Figure 3. Pgc interacts, physically and genetically, with P-TEFb

a, Cdk9 and CycT, but not Cdk7, were co-immunoprecipitated with Pgc from the lysates of S2 cells expressing 3×Flag–Pgc. b, Lysates of y w or pgc− embryos expressing the flag–pgc transgene were immunoprecipitated with anti-Flag antibody, and bound proteins were analysed by western blotting. c, P-TEFb was overexpressed in pole cells by expressing cycT-nos 3′ UTR and cdk9-nos 3′ UTR transgenes in oogenesis. Overexpression of P-TEFb in pole cells caused precocious CTD pSer 2 phosphorylation (magenta), even in the presence of Pgc expression (green). This precocious CTD pSer 2 phosphorylation was strongly induced when P-TEFb was overexpressed in the pgc^Δ1 heterozygous background.

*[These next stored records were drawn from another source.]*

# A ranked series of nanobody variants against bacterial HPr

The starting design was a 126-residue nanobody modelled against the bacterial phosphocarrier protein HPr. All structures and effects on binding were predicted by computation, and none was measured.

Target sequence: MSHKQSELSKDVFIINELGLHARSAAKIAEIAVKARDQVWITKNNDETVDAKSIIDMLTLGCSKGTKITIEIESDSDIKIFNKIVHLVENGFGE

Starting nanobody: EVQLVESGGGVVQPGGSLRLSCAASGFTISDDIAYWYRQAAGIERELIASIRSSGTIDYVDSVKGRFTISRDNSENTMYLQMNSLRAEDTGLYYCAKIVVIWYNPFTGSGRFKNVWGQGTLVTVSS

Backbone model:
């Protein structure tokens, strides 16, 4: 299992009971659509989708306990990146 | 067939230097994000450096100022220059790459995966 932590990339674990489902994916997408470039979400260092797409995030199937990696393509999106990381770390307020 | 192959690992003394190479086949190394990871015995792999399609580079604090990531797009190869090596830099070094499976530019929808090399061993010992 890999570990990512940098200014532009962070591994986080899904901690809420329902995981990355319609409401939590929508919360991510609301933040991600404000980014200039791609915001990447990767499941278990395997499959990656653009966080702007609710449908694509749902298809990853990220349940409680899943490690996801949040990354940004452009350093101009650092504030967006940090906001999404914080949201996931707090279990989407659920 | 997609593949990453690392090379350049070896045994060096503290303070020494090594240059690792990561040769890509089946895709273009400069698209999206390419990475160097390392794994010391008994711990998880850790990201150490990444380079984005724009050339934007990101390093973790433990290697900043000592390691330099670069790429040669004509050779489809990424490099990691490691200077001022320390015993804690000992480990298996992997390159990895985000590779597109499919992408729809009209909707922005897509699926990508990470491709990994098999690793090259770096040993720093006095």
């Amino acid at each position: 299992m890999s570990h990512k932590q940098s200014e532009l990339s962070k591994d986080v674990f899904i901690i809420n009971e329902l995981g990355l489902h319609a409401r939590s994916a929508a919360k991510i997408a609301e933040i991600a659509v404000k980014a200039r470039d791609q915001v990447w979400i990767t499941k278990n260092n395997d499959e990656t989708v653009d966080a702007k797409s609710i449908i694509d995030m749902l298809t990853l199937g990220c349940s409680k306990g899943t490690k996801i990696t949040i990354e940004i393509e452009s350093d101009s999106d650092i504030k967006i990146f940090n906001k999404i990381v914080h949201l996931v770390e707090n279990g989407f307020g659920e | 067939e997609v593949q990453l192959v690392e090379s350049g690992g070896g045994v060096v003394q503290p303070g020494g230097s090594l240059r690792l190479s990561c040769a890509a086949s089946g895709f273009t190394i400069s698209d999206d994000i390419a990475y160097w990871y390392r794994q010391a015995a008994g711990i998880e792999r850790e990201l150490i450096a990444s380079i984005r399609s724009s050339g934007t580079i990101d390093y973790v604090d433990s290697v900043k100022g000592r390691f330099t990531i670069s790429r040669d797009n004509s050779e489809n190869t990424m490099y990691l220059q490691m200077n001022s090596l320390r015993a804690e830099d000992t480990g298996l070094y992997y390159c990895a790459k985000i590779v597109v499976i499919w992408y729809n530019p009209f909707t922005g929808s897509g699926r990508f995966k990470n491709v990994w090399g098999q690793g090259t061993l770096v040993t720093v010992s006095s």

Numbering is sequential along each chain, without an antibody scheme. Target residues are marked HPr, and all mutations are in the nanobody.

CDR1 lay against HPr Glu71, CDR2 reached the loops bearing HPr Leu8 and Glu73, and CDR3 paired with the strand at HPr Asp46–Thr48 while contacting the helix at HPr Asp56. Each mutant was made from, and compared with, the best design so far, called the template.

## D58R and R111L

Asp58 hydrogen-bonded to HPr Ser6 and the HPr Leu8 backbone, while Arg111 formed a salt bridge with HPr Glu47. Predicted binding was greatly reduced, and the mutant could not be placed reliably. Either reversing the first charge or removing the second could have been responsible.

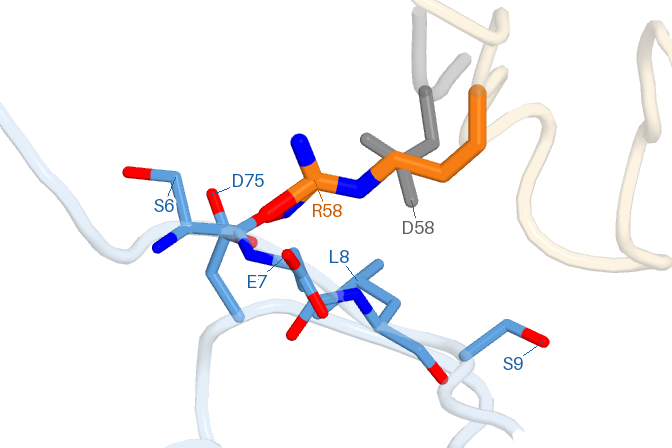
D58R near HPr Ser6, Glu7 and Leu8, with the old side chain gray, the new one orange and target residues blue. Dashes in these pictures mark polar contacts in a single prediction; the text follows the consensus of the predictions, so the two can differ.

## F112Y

Figure 4. Pgc prevents P-TEFb recruitment

a, Salivary gland polytene chromosome squashes prepared from third-instar larvae carrying either the sgs3-Gal4 driver alone or sgs3-Gal4 plus two copies of UAST-pgc ORF transgenes immunostained for pSer 5, CycT and Cdk9, and counter-stained with DAPI. Arrowheads indicate P-TEFb signals on cell debris in the Pgcexpressing salivary gland squash. b, Western blot analysis of salivary gland lysates from sgs3-Gal4 or sgs3-Gal4; 2×UAST-Pgc third-instar larvae. c, Real-time PCR analyses of ChIP experiments on the Hsp70 and Hsp27 gene regions in heatshocked (HS) or non-heat-shocked (NHS) S2 cell transfectants. The proportion of Pgc-expressing S2 cells after CuSO₄ induction was about 70%. Each result shows an average of at least three independent experiments with the standard error of the mean.